How to get rid of Black Beard Algae (BBA)

The term Black Beard Algae (BBA) refers to algae from the genera Audouinella, which contains many sub-species. Audouinella species occur in both marine and freshwater. These algae appear as short reddish or black turfs of hair. They grow in small bunches and first appear as small furry black dots as small as the tip of a pen. They are often found on the edges of older leaves of plants, or on hardscape and filter outlets. Some species can grow to more than a centimeter in length.

Why does BBA attach especially readily to plant leaf edges?

While they appear still and unmoving on the outside, there is complex biochemistry on going inside the plant as the plant generates carbohydrates, sugars and other metabolites from photosynthesis. Plants are leaky organisms and aquatic plants eject a portion of excess metabolites directly through their leaf surfaces and margins. Algae feed off these waste organics. When plants are under stress, for example, when adapting to a new environment, which requires a significant amount of re-programming of proteins and enzymes, the excretion of waste proteins and metabolites is increased. The plant becomes particularly vulnerable to algae. On the flip side, when plants are healthy, they generate defensive antimicrobial chemicals and enzymes to ward off pathogens and algae. 

Stressed/unhealthy plants are thus algae magnets while healthy plants are very resistant towards algae. Older leaves leak more organics, and plants defend older leaves less as they are less valuable. This is why in most tanks, you see algae attaching only onto some plants but not others, and most commonly to older leaves first. Plant stress can be caused by many factors. Recently transplanted plants tend to face some adaptation stress as they adapt to the new environment. Insufficient CO2 or nutrient levels can cause poor growth as well. Frequently moving plants and making large changes to the tank environment are both actions that can cause plant stress as they try to catch up to the environmental changes.

In a tank where there is a lot of old deteriorating old leaves on plants, the environment is especially conducive for algae. In a tank where there is dominant plant mass and the plants are growing robustly with fresh new leaves, algae will find it difficult to survive. Thus, plant husbandry plants a big role in managing algae. Cutting off old leaves to make space for new growth, and replanting healthy tops/discarding old deteriorating bottoms are tasks that should be done regularly to maximize growth of new fresh leaves.
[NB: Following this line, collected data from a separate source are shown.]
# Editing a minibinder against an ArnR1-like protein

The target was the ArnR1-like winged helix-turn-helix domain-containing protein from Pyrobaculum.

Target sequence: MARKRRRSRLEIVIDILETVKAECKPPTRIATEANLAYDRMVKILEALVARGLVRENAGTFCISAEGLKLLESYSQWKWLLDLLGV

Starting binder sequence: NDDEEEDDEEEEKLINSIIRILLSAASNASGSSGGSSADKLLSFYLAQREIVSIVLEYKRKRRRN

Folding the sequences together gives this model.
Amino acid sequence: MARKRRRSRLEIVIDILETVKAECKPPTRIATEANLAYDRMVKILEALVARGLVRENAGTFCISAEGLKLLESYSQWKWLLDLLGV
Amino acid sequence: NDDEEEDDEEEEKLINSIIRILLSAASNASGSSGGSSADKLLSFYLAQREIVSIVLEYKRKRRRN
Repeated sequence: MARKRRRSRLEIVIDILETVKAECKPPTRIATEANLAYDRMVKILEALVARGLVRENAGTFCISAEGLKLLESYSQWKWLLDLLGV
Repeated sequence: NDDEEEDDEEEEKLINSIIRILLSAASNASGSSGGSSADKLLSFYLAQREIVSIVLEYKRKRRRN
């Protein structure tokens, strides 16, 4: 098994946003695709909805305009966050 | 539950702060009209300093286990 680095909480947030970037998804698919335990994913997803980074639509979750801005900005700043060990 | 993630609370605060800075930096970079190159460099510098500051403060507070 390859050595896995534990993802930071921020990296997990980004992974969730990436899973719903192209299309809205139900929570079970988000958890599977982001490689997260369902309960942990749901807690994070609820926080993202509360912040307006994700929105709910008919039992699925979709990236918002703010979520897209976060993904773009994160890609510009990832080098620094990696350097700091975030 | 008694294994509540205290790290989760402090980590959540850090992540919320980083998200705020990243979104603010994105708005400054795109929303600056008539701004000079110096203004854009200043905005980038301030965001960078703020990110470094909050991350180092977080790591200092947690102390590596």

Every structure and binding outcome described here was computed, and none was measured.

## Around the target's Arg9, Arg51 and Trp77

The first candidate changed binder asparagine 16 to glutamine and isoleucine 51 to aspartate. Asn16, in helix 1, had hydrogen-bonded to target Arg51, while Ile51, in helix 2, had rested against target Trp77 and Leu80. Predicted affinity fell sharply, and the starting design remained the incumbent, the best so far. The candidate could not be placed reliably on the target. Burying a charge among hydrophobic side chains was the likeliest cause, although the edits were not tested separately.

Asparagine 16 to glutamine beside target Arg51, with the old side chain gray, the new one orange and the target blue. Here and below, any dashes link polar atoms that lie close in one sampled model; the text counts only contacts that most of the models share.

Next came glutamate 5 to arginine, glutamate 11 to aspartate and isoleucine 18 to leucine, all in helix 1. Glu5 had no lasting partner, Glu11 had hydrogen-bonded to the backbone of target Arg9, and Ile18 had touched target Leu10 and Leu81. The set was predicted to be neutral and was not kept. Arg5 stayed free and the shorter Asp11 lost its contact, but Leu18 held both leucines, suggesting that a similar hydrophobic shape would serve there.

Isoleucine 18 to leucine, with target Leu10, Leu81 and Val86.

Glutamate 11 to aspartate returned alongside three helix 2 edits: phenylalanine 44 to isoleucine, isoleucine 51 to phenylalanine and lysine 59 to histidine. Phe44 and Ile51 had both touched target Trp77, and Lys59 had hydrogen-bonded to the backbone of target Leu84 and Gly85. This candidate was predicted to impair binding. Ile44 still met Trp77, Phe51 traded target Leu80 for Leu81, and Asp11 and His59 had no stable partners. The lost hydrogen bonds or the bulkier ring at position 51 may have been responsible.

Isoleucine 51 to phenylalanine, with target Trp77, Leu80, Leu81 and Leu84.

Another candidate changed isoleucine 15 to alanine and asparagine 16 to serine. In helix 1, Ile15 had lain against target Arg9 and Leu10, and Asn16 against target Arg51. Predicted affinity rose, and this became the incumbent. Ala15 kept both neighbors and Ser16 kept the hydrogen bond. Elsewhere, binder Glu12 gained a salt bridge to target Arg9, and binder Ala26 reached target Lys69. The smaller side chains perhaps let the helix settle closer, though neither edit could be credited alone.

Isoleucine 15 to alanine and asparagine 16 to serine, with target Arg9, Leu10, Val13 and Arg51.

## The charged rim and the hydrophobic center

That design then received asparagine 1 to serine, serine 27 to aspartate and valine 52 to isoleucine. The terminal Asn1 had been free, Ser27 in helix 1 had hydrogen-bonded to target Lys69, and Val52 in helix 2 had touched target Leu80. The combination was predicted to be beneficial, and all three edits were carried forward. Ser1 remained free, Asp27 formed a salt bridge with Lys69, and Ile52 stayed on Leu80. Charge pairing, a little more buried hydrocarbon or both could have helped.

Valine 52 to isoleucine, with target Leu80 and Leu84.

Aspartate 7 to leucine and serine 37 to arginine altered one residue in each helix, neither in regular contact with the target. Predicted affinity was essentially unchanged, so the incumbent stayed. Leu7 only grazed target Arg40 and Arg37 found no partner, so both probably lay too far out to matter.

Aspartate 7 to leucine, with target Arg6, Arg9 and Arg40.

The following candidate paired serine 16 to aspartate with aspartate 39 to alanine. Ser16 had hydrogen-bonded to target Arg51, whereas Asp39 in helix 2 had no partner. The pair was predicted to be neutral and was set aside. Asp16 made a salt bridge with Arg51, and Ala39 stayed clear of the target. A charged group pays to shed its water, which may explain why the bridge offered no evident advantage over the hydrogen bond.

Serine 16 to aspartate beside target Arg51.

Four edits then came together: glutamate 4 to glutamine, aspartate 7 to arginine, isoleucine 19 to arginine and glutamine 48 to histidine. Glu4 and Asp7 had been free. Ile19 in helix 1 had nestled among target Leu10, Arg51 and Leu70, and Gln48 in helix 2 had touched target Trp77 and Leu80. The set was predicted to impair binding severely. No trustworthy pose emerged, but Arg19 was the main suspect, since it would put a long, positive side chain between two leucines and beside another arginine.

This approach of rejuvenating growth to avoid algae applies to BBA but is a universal concept that can be applied to manage all algae. 

BBA Black brush blackbeard algae
Black beard algae

High levels of organic waste & detritus in the planted tank encourages BBA to spawn. If they are found attached to plants, it is most commonly caused by stress induced by fluctuating CO2 levels. In tanks where plants are healthy, but there a high level of organic waste in the tank environment, BBA will be found attached to hardscape instead. 
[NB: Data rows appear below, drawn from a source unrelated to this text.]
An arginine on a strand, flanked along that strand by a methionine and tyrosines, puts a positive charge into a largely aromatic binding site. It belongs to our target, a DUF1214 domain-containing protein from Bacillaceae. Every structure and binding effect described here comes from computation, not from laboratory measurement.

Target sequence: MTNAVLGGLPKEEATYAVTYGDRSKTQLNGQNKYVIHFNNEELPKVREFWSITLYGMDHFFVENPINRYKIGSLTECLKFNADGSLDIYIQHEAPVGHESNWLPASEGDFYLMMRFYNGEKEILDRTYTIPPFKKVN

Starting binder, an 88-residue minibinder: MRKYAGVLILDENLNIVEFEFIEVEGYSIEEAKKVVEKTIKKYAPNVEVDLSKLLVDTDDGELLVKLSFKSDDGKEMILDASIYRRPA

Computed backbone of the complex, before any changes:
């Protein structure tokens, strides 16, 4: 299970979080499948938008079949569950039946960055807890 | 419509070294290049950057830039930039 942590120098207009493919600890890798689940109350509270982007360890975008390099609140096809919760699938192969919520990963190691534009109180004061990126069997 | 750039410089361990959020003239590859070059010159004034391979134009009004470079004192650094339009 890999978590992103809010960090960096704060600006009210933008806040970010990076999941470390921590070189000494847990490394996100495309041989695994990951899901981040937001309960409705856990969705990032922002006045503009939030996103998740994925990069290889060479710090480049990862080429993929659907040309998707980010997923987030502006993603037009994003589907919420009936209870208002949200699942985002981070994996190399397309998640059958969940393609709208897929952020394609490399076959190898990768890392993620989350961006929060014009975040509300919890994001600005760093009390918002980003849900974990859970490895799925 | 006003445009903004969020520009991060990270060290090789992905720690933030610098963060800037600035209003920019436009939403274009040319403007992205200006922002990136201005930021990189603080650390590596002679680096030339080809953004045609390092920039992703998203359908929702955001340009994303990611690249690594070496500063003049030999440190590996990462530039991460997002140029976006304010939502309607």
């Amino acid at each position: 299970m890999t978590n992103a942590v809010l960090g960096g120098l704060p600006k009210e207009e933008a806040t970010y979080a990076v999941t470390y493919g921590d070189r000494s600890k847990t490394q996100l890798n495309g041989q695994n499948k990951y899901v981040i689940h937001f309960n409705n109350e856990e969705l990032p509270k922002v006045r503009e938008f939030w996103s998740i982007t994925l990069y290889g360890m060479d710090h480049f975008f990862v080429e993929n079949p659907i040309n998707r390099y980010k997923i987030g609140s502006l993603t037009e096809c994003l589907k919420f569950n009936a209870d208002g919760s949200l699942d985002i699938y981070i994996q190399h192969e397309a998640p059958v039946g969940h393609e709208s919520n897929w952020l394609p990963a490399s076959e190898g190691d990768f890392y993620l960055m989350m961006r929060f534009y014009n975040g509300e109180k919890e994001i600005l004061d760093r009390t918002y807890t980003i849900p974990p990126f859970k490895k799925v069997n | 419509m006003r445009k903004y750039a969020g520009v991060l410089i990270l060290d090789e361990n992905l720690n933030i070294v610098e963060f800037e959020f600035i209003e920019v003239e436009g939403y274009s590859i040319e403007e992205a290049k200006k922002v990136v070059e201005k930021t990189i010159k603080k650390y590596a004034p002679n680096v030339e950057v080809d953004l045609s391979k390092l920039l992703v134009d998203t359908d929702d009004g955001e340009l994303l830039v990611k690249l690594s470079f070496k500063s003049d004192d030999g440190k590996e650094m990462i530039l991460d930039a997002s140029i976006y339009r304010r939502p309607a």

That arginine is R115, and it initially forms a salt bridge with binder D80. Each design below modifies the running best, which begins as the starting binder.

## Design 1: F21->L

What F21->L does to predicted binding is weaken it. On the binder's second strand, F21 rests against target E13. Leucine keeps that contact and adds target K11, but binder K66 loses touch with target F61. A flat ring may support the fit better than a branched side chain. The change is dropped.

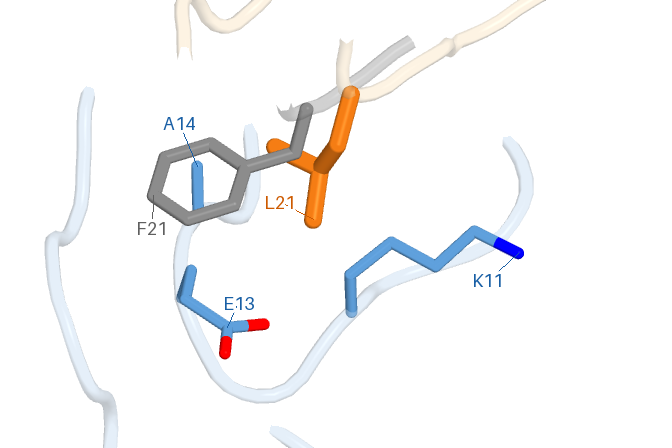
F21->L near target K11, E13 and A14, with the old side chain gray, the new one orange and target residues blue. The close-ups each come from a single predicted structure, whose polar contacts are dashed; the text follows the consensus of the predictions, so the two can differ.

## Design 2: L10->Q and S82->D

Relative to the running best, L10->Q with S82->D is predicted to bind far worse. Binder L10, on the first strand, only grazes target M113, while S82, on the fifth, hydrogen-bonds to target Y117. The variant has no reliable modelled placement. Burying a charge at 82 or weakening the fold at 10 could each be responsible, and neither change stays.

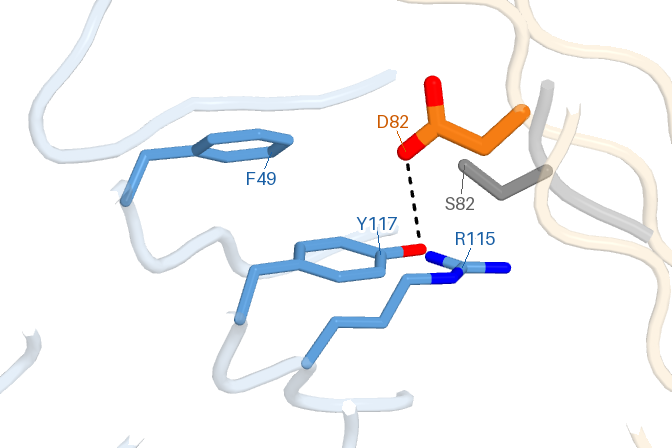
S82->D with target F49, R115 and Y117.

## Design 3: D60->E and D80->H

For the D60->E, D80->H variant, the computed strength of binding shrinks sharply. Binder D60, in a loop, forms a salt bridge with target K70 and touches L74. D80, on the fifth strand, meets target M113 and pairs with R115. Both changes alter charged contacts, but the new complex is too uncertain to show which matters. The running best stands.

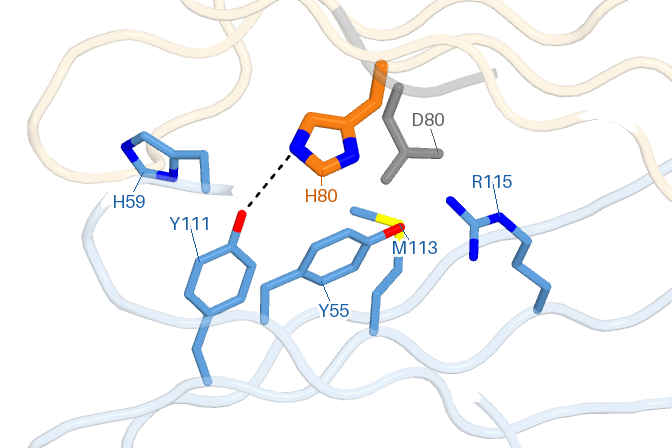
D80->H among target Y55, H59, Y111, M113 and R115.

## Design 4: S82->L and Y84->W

If found on hardscape or driftwood, it is almost always found in fast flow areas in the path of CO2. Often this is due to aquarists obsessed with overly strong flow. It's commonly found on filter outflows, and on CO2 diffusers - which are often placed in the path of high flow. In such tanks, slowly down the flow or redirecting it to have more even flow distribution has a big impact.

Barr report suggests that BBA strives when CO2 is present but at low levels; between 10-15ppm. Non injected tanks (low tech tanks) and tanks with higher levels of CO2 are less vulnerable - to this end, it seems to occur most often in tanks where CO2 injection is used but optimized poorly.

Black brush algae has little connection to nutrient levels or light spectrum. Both tanks with very lean water column fertilization and rich water column fertilization are vulnerable to it. It has very strong correlation to organic waste levels, plant husbandry and CO2 fluctuations.

American flagfish, mollies and SAE (Siamese algae eater) pick at it when there are no tasty alternatives. However, they are seldom adequate solutions.

BBA on wood

Common Causes

  • Fluctuating CO2 levels in the tank.
  • High amount of organic waste/dirty tank.
  • Stressed plants/old growth.
  • Systemic instabilities that lead to plant stress; poor water quality, harsh use of biocides etc
  • Excessive flow with heavy misting (observe if it spawns in areas that are directly in path of flow), especially on slow growers/moss/hardscape.

Solutions

  • Regularly vacuum substrate surface while stirring up debris with turkey baster (see below) to reduce organic debris - this makes a big impact.
  • Find ways to stabilize CO2 levels.  Generally speaking, higher injection rates create more stable CO2 levels, so increasing CO2 injection is generally recommended.
  • Spot dose APT Fix directly onto BBA at first appearance to prevent spreading.
  • Pruning and replanting of healthy tops, cut away and discard old growth.
  • Find ways to even out excessive flow. In many tanks, slowing down flow alone can prevent BBA from triggering.